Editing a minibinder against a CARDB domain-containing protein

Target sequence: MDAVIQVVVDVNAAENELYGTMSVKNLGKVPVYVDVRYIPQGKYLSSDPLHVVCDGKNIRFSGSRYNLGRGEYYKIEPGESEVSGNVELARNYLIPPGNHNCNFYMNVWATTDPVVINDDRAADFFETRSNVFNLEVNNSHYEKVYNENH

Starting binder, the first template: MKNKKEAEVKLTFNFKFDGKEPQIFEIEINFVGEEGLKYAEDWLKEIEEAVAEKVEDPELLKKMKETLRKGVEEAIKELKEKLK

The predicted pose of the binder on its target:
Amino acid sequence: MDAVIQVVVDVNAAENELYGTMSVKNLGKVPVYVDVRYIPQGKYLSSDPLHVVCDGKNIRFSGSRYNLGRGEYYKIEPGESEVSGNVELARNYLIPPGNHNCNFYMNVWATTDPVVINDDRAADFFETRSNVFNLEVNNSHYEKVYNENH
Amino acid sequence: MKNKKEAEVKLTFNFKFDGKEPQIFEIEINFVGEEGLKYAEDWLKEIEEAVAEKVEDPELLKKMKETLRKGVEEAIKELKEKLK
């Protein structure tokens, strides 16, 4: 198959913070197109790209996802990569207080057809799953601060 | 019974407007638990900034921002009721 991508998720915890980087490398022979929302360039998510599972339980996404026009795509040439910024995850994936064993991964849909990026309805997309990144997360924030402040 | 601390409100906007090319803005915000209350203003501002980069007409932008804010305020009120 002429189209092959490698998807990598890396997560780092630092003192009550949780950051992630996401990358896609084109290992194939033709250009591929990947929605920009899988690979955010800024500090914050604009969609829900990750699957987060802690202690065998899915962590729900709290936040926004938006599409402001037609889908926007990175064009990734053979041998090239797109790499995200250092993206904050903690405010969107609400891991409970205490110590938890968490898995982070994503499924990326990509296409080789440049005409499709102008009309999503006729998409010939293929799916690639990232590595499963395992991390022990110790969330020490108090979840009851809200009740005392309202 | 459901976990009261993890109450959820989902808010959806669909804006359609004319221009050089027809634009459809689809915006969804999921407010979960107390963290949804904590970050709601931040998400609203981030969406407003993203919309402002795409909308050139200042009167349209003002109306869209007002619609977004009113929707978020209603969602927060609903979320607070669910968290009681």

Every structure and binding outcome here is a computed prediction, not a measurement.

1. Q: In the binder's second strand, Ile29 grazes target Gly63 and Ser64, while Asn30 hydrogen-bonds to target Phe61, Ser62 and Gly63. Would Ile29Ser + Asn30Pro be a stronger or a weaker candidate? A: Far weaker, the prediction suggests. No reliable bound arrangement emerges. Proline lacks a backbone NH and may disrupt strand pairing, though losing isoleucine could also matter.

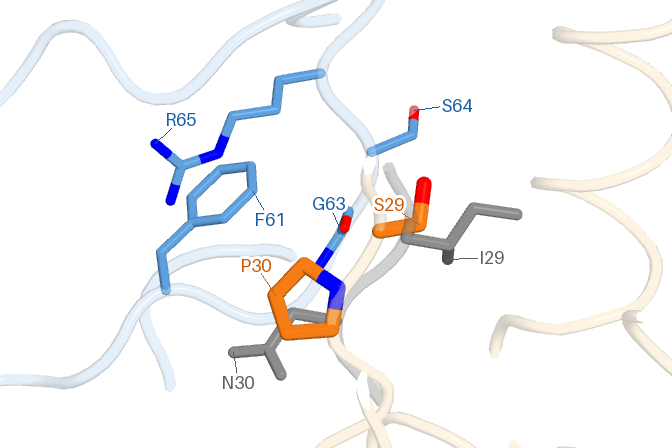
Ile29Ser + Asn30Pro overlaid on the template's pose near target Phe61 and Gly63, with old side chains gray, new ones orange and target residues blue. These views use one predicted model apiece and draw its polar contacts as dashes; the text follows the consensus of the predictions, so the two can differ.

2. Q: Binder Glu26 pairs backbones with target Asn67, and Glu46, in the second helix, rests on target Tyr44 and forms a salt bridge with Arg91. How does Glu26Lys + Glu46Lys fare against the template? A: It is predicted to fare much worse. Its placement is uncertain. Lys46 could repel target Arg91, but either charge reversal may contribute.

Task to complete: Within the data, how many lines hold "structure"? Respond with only the number.

Output of the task: 2